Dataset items
------------------------------------
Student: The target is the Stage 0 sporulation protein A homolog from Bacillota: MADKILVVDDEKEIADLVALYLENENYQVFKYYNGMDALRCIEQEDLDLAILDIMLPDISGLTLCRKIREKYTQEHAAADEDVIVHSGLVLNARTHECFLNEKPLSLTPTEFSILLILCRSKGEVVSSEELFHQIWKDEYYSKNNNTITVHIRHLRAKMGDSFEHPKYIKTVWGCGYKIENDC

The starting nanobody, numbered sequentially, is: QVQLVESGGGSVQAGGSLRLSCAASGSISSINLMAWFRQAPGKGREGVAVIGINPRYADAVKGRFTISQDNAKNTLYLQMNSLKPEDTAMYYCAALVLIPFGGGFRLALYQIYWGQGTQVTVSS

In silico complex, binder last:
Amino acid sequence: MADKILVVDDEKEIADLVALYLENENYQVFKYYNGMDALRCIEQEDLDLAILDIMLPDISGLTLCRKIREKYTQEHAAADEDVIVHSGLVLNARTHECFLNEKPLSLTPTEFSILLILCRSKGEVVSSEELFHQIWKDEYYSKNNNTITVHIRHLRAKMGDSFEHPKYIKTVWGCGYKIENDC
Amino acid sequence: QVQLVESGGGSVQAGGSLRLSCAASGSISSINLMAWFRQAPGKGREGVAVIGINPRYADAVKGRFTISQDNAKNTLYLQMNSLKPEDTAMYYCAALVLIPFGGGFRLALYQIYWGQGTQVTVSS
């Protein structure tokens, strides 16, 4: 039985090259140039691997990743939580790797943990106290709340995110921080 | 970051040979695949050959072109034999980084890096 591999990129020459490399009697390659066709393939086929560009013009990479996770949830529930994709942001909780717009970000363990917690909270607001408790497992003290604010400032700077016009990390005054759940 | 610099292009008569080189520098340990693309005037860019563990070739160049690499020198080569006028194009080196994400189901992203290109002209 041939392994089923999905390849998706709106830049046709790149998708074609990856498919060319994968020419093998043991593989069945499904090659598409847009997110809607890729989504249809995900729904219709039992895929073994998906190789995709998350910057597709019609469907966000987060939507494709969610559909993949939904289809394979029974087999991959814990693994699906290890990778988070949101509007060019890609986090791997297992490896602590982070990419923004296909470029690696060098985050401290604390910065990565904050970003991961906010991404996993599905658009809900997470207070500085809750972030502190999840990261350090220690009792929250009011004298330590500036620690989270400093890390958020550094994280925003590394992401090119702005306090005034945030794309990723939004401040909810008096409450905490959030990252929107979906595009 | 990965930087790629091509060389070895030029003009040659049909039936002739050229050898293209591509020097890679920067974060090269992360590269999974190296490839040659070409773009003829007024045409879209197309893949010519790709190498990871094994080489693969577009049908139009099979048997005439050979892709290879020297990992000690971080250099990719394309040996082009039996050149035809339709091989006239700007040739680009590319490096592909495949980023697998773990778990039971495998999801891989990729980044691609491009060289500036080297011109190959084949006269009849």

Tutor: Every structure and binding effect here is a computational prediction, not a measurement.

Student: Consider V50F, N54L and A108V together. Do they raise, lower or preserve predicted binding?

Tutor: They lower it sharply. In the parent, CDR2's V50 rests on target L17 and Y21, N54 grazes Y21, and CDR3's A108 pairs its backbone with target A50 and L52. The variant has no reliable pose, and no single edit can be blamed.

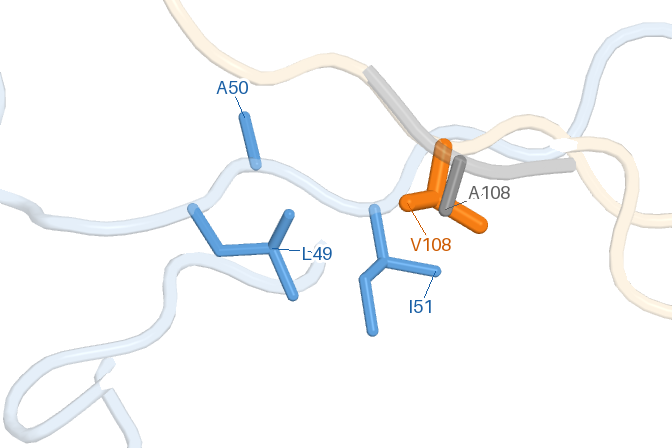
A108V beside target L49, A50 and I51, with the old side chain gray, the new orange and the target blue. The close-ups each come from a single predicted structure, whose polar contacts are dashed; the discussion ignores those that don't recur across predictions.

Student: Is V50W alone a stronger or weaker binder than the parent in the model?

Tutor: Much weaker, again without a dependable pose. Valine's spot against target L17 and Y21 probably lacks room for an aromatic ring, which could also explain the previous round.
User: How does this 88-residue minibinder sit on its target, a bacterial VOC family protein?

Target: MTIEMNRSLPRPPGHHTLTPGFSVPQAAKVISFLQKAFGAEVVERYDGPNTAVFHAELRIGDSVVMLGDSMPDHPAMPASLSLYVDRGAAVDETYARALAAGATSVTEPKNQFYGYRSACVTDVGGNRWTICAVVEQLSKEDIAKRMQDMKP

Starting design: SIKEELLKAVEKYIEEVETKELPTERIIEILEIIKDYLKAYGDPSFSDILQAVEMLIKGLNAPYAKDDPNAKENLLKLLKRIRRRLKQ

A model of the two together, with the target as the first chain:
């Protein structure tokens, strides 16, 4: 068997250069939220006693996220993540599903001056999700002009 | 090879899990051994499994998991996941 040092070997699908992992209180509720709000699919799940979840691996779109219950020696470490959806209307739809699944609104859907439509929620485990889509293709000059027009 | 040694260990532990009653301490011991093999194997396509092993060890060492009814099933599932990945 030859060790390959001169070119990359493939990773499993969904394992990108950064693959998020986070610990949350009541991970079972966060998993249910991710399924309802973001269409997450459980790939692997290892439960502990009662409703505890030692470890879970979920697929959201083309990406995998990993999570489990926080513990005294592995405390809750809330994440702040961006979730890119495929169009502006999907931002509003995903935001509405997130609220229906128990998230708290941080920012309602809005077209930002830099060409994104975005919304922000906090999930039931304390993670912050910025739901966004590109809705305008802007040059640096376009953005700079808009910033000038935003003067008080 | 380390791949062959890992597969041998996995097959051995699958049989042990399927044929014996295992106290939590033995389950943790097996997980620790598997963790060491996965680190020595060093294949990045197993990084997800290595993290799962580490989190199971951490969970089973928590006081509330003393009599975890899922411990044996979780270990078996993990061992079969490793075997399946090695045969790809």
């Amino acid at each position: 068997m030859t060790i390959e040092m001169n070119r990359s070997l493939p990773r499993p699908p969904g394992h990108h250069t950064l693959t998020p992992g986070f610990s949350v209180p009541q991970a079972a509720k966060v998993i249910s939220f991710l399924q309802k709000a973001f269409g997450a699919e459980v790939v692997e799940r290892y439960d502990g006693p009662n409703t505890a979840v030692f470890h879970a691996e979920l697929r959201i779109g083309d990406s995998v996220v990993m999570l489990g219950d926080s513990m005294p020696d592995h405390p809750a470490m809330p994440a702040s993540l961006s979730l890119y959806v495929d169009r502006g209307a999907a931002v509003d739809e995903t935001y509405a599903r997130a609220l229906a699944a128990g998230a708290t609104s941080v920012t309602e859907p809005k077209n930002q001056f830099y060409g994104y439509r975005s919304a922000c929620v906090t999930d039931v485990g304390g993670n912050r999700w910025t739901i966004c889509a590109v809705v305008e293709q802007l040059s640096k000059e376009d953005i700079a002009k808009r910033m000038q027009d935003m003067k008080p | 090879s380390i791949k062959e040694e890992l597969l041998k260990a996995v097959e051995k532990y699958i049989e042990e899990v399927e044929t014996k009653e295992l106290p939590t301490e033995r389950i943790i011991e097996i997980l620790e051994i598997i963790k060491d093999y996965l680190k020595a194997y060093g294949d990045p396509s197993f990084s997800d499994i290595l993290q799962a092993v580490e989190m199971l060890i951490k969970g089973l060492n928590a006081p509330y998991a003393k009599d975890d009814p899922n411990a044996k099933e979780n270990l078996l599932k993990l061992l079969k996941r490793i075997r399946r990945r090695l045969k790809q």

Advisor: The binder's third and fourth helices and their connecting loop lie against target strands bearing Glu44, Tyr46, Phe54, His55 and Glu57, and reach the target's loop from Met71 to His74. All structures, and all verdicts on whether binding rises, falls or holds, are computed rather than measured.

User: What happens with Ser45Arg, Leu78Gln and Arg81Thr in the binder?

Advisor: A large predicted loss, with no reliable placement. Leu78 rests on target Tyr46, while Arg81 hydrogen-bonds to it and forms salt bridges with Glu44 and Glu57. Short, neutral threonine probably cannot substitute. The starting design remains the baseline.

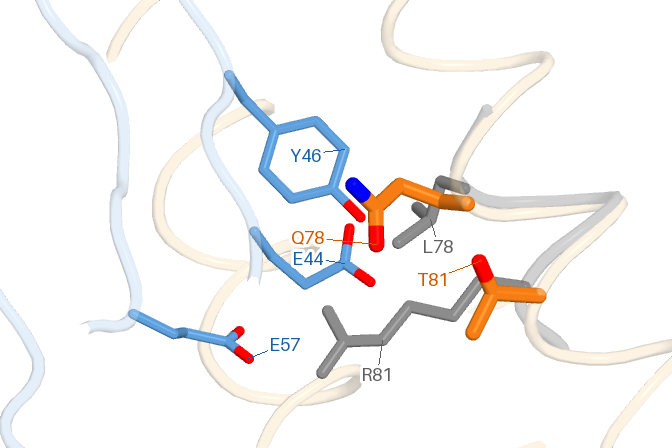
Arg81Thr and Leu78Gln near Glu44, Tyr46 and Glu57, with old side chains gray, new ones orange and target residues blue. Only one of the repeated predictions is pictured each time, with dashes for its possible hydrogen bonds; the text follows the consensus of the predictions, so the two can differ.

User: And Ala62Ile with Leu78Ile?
------------------------------------
Transcribe verbatim. Cover the lines from the first line of the entries above to the line containing "The starting nanobody, numbered", inclusive.

Student: The target is the Stage 0 sporulation protein A homolog from Bacillota: MADKILVVDDEKEIADLVALYLENENYQVFKYYNGMDALRCIEQEDLDLAILDIMLPDISGLTLCRKIREKYTQEHAAADEDVIVHSGLVLNARTHECFLNEKPLSLTPTEFSILLILCRSKGEVVSSEELFHQIWKDEYYSKNNNTITVHIRHLRAKMGDSFEHPKYIKTVWGCGYKIENDC

The starting nanobody, numbered sequentially, is: QVQLVESGGGSVQAGGSLRLSCAASGSISSINLMAWFRQAPGKGREGVAVIGINPRYADAVKGRFTISQDNAKNTLYLQMNSLKPEDTAMYYCAALVLIPFGGGFRLALYQIYWGQGTQVTVSS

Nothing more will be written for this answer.